Скорая помощь очень сильно отличается от офиса, мы в одном помещение 24 часа, 8-10 суток в месяц. Доходит до того, что даже, когда приезжаешь на День Рождения к коллеге видишь только тех людей, которые работают с тобой в смену, круг общения сужается до работы. Люди как-то хитрят, изловчаются, чтобы создать друг другу комфортные условия работы, но этого не должно быть по стандартам. Мы как одна большая семья.
Был у меня опыт, когда я работал на некоторых подстанциях, где диспетчер начинала готовить обед в 11-12 часов дня, потому что была куплена плита на общие деньги, в 13-14 часов дня нас возвращали, и мы кушали еду, которую приготовил диспетчер. Она прям борщи стояла готовила у плиты. Где еще это можно увидеть кроме как в скорой помощи? Не знаю, продолжается ли эта практика сейчас. Я ушел оттуда лет 5 назад, это было уже после введения ОМС. Такие забавные истории. Это не хорошие отношения внутри коллектива, это хороший коллектив.
— Остаетесь ли на работе, если вызов приходит за несколько минут до окончания смены?

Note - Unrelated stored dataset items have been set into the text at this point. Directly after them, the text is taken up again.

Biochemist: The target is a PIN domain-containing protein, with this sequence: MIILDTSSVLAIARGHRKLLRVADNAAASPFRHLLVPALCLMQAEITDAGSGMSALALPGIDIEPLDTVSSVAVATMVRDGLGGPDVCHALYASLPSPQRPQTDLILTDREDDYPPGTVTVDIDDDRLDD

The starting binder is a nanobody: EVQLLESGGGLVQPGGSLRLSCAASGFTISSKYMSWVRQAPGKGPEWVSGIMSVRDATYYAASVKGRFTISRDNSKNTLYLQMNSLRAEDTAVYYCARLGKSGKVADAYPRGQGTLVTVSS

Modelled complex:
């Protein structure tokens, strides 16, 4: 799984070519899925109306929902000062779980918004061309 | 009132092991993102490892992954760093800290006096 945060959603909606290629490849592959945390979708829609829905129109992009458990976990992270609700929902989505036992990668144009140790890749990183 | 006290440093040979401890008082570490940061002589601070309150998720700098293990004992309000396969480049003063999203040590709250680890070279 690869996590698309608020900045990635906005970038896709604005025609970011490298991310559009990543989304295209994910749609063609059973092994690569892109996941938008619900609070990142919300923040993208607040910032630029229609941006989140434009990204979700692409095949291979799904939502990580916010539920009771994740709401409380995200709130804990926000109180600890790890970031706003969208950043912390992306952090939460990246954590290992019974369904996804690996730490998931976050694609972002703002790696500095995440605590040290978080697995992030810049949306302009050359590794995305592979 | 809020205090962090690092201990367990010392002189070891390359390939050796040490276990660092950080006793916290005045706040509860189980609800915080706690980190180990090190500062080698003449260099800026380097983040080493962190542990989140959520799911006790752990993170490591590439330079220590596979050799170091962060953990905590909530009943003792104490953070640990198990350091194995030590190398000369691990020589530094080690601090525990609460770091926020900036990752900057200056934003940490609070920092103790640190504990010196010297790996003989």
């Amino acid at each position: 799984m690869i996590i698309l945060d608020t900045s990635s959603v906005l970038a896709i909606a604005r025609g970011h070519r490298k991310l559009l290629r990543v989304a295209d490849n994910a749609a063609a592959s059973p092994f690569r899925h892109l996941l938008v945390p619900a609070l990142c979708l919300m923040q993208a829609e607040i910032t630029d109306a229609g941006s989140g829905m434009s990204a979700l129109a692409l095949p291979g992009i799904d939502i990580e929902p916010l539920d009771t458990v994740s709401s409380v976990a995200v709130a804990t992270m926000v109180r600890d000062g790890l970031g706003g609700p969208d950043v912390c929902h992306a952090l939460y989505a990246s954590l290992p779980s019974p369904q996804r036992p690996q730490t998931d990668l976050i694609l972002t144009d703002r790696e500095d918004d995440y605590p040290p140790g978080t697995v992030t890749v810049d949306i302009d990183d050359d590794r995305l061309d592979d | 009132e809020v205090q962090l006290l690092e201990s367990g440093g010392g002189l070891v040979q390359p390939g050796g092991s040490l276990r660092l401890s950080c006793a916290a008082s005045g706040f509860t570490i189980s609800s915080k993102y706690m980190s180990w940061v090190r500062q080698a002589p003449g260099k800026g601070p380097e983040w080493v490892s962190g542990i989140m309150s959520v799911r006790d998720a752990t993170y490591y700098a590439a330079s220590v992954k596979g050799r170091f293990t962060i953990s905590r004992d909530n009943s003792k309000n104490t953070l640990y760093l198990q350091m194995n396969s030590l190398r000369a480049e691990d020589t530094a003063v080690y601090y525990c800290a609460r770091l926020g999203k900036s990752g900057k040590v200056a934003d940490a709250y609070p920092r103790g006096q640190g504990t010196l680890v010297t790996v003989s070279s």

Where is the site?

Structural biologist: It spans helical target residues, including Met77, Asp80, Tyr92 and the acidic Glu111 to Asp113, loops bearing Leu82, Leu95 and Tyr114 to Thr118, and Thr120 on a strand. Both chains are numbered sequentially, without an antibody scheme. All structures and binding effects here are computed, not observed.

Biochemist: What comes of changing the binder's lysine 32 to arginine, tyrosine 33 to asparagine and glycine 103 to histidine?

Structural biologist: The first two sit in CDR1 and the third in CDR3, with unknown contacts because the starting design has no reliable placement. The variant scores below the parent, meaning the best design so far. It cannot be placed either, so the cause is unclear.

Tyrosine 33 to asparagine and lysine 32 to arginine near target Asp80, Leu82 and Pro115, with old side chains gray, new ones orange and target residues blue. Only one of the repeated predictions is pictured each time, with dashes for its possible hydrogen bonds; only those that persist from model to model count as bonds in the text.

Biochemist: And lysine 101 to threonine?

Вариаций много, на некоторых станциях диспетчеры принимают вызов, но не забивают его в компьютер. За 15 минут до окончания рабочего дня вызовы не записываются и передаются другим диспетчерам, выезжает другая бригада. Для меня это непозволительная роскошь. Если в 7:55 поступает ДТП – я на него еду. Бывает, что смена приходит чуть раньше, они выезжают вместо меня, но под моей фамилией. Все зависит от станции, коллектива и смены. На мой взгляд, это не совсем правильно, если они накосячат – отвечать буду я. В случае ЧС мы может остаться на работе до 2-х суток, по необходимости. Бывало, что мы выезжали на вызов в 7:50, была необходима госпитализация в другой город и домой мы возвращались к обеду, т. е. 32 часа непрерывной работы.
— Вы работаете на одну ставку или добавляете рабочего времени? Бывает ли такое, что Вы работаете один, без помощников?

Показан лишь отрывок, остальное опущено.